Could you retype all of the entries exactly, without their pictures?

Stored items
Segment Open

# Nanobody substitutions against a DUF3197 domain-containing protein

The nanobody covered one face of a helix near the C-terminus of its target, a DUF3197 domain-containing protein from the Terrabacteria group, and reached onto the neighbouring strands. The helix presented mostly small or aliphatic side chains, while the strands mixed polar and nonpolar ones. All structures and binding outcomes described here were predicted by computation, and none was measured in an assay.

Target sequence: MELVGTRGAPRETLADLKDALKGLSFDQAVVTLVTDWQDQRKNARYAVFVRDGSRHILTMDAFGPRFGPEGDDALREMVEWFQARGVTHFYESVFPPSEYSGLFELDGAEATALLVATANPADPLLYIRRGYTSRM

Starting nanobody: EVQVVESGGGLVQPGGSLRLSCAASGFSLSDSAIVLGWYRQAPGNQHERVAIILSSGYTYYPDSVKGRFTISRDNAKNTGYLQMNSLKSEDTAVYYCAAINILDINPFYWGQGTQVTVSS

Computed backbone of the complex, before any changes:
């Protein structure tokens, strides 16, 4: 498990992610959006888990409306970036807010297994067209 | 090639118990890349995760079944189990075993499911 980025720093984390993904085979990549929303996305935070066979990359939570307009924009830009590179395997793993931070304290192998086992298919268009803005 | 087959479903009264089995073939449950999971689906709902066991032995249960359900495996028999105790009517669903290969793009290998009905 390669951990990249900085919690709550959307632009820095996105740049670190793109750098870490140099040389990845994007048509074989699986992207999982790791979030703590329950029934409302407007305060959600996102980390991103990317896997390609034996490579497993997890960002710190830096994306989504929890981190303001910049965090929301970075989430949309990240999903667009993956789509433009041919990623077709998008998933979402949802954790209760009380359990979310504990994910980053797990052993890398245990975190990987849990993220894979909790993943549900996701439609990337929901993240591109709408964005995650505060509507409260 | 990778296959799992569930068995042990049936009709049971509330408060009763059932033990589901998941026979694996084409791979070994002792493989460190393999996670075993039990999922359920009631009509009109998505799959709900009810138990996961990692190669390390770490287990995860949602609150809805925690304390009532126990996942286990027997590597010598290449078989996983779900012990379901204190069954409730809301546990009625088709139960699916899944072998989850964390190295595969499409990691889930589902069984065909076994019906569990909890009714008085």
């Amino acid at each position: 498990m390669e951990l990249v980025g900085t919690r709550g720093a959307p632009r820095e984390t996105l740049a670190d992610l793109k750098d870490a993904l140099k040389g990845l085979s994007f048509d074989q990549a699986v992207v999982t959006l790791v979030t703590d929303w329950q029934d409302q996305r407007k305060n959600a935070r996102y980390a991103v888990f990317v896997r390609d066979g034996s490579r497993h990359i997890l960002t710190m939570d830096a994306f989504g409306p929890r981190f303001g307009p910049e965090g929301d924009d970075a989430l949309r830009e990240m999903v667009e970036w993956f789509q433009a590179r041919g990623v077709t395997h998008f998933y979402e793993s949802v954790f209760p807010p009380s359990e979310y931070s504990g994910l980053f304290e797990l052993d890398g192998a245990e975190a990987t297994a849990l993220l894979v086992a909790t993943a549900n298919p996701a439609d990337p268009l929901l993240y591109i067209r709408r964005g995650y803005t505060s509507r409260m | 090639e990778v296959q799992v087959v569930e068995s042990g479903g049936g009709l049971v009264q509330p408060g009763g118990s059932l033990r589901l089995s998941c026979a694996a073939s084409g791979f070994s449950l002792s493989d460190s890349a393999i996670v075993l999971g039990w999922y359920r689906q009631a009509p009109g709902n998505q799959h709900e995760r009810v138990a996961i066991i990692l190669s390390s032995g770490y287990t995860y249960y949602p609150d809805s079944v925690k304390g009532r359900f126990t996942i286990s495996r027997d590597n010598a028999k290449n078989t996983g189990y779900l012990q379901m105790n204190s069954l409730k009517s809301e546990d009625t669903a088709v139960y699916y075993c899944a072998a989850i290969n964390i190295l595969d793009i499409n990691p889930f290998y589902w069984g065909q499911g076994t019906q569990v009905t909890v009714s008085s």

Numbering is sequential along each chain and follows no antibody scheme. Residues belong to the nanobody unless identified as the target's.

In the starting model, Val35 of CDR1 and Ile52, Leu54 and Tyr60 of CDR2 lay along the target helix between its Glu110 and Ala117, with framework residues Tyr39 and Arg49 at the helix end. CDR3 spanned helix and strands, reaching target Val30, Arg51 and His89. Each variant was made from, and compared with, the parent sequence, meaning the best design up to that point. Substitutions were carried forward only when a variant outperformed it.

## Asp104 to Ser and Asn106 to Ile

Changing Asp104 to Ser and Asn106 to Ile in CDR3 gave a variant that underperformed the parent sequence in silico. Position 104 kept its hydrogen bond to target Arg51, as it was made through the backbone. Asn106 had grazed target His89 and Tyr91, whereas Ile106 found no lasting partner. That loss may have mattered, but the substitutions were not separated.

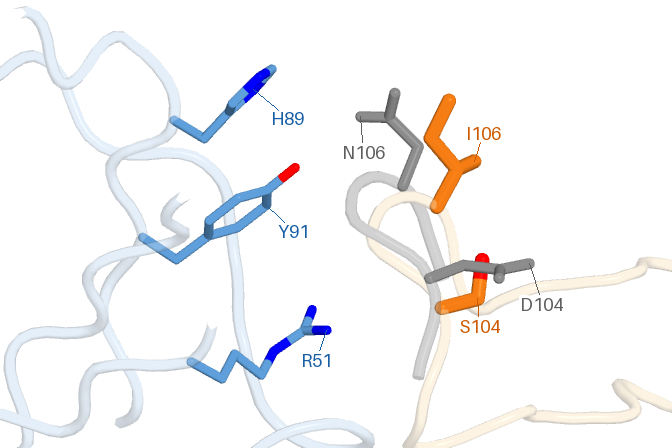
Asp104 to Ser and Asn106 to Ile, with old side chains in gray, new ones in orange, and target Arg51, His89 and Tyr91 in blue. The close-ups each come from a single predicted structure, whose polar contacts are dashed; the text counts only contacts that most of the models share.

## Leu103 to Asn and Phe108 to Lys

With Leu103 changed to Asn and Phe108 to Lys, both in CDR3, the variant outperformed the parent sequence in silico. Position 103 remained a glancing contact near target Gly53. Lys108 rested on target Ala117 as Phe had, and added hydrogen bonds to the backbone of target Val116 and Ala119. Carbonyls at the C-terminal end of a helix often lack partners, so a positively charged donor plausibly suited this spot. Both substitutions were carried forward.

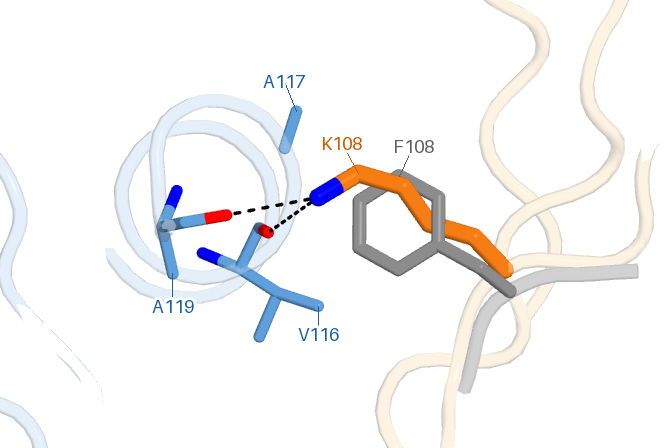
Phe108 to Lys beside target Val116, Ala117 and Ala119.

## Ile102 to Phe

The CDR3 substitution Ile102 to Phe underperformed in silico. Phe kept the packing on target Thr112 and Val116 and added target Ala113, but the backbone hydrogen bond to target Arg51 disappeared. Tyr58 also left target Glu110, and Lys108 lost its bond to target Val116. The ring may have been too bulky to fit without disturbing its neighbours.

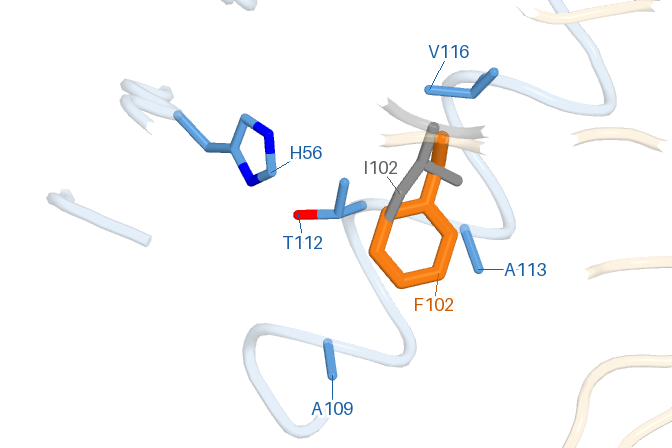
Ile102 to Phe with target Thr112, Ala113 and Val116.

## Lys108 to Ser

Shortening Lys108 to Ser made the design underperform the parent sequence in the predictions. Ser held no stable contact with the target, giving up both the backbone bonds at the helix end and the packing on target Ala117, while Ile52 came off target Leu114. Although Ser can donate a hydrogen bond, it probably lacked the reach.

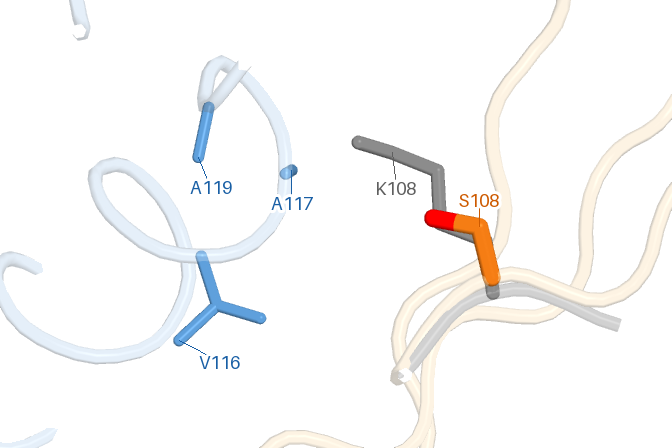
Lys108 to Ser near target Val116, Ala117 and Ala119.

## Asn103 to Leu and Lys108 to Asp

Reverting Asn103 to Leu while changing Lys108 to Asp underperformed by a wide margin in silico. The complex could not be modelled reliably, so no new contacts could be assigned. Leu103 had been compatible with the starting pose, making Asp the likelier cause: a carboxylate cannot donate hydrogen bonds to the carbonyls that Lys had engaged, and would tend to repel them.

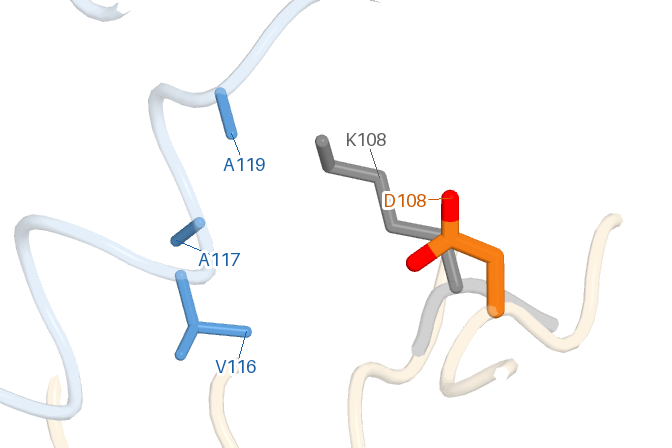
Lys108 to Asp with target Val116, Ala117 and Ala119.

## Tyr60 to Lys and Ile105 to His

Segment Closed

▶ _Completed task_:
# Nanobody substitutions against a DUF3197 domain-containing protein

The nanobody covered one face of a helix near the C-terminus of its target, a DUF3197 domain-containing protein from the Terrabacteria group, and reached onto the neighbouring strands. The helix presented mostly small or aliphatic side chains, while the strands mixed polar and nonpolar ones. All structures and binding outcomes described here were predicted by computation, and none was measured in an assay.

Target sequence: MELVGTRGAPRETLADLKDALKGLSFDQAVVTLVTDWQDQRKNARYAVFVRDGSRHILTMDAFGPRFGPEGDDALREMVEWFQARGVTHFYESVFPPSEYSGLFELDGAEATALLVATANPADPLLYIRRGYTSRM

Starting nanobody: EVQVVESGGGLVQPGGSLRLSCAASGFSLSDSAIVLGWYRQAPGNQHERVAIILSSGYTYYPDSVKGRFTISRDNAKNTGYLQMNSLKSEDTAVYYCAAINILDINPFYWGQGTQVTVSS

Computed backbone of the complex, before any changes:
């Protein structure tokens, strides 16, 4: 498990992610959006888990409306970036807010297994067209 | 090639118990890349995760079944189990075993499911 980025720093984390993904085979990549929303996305935070066979990359939570307009924009830009590179395997793993931070304290192998086992298919268009803005 | 087959479903009264089995073939449950999971689906709902066991032995249960359900495996028999105790009517669903290969793009290998009905 390669951990990249900085919690709550959307632009820095996105740049670190793109750098870490140099040389990845994007048509074989699986992207999982790791979030703590329950029934409302407007305060959600996102980390991103990317896997390609034996490579497993997890960002710190830096994306989504929890981190303001910049965090929301970075989430949309990240999903667009993956789509433009041919990623077709998008998933979402949802954790209760009380359990979310504990994910980053797990052993890398245990975190990987849990993220894979909790993943549900996701439609990337929901993240591109709408964005995650505060509507409260 | 990778296959799992569930068995042990049936009709049971509330408060009763059932033990589901998941026979694996084409791979070994002792493989460190393999996670075993039990999922359920009631009509009109998505799959709900009810138990996961990692190669390390770490287990995860949602609150809805925690304390009532126990996942286990027997590597010598290449078989996983779900012990379901204190069954409730809301546990009625088709139960699916899944072998989850964390190295595969499409990691889930589902069984065909076994019906569990909890009714008085």
């Amino acid at each position: 498990m390669e951990l990249v980025g900085t919690r709550g720093a959307p632009r820095e984390t996105l740049a670190d992610l793109k750098d870490a993904l140099k040389g990845l085979s994007f048509d074989q990549a699986v992207v999982t959006l790791v979030t703590d929303w329950q029934d409302q996305r407007k305060n959600a935070r996102y980390a991103v888990f990317v896997r390609d066979g034996s490579r497993h990359i997890l960002t710190m939570d830096a994306f989504g409306p929890r981190f303001g307009p910049e965090g929301d924009d970075a989430l949309r830009e990240m999903v667009e970036w993956f789509q433009a590179r041919g990623v077709t395997h998008f998933y979402e793993s949802v954790f209760p807010p009380s359990e979310y931070s504990g994910l980053f304290e797990l052993d890398g192998a245990e975190a990987t297994a849990l993220l894979v086992a909790t993943a549900n298919p996701a439609d990337p268009l929901l993240y591109i067209r709408r964005g995650y803005t505060s509507r409260m | 090639e990778v296959q799992v087959v569930e068995s042990g479903g049936g009709l049971v009264q509330p408060g009763g118990s059932l033990r589901l089995s998941c026979a694996a073939s084409g791979f070994s449950l002792s493989d460190s890349a393999i996670v075993l999971g039990w999922y359920r689906q009631a009509p009109g709902n998505q799959h709900e995760r009810v138990a996961i066991i990692l190669s390390s032995g770490y287990t995860y249960y949602p609150d809805s079944v925690k304390g009532r359900f126990t996942i286990s495996r027997d590597n010598a028999k290449n078989t996983g189990y779900l012990q379901m105790n204190s069954l409730k009517s809301e546990d009625t669903a088709v139960y699916y075993c899944a072998a989850i290969n964390i190295l595969d793009i499409n990691p889930f290998y589902w069984g065909q499911g076994t019906q569990v009905t909890v009714s008085s």

Numbering is sequential along each chain and follows no antibody scheme. Residues belong to the nanobody unless identified as the target's.

In the starting model, Val35 of CDR1 and Ile52, Leu54 and Tyr60 of CDR2 lay along the target helix between its Glu110 and Ala117, with framework residues Tyr39 and Arg49 at the helix end. CDR3 spanned helix and strands, reaching target Val30, Arg51 and His89. Each variant was made from, and compared with, the parent sequence, meaning the best design up to that point. Substitutions were carried forward only when a variant outperformed it.

## Asp104 to Ser and Asn106 to Ile

Changing Asp104 to Ser and Asn106 to Ile in CDR3 gave a variant that underperformed the parent sequence in silico. Position 104 kept its hydrogen bond to target Arg51, as it was made through the backbone. Asn106 had grazed target His89 and Tyr91, whereas Ile106 found no lasting partner. That loss may have mattered, but the substitutions were not separated.

Asp104 to Ser and Asn106 to Ile, with old side chains in gray, new ones in orange, and target Arg51, His89 and Tyr91 in blue. The close-ups each come from a single predicted structure, whose polar contacts are dashed; the text counts only contacts that most of the models share.

## Leu103 to Asn and Phe108 to Lys

With Leu103 changed to Asn and Phe108 to Lys, both in CDR3, the variant outperformed the parent sequence in silico. Position 103 remained a glancing contact near target Gly53. Lys108 rested on target Ala117 as Phe had, and added hydrogen bonds to the backbone of target Val116 and Ala119. Carbonyls at the C-terminal end of a helix often lack partners, so a positively charged donor plausibly suited this spot. Both substitutions were carried forward.

Phe108 to Lys beside target Val116, Ala117 and Ala119.

## Ile102 to Phe

The CDR3 substitution Ile102 to Phe underperformed in silico. Phe kept the packing on target Thr112 and Val116 and added target Ala113, but the backbone hydrogen bond to target Arg51 disappeared. Tyr58 also left target Glu110, and Lys108 lost its bond to target Val116. The ring may have been too bulky to fit without disturbing its neighbours.

Ile102 to Phe with target Thr112, Ala113 and Val116.

## Lys108 to Ser

Shortening Lys108 to Ser made the design underperform the parent sequence in the predictions. Ser held no stable contact with the target, giving up both the backbone bonds at the helix end and the packing on target Ala117, while Ile52 came off target Leu114. Although Ser can donate a hydrogen bond, it probably lacked the reach.

Lys108 to Ser near target Val116, Ala117 and Ala119.

## Asn103 to Leu and Lys108 to Asp

Reverting Asn103 to Leu while changing Lys108 to Asp underperformed by a wide margin in silico. The complex could not be modelled reliably, so no new contacts could be assigned. Leu103 had been compatible with the starting pose, making Asp the likelier cause: a carboxylate cannot donate hydrogen bonds to the carbonyls that Lys had engaged, and would tend to repel them.

Lys108 to Asp with target Val116, Ala117 and Ala119.

## Tyr60 to Lys and Ile105 to His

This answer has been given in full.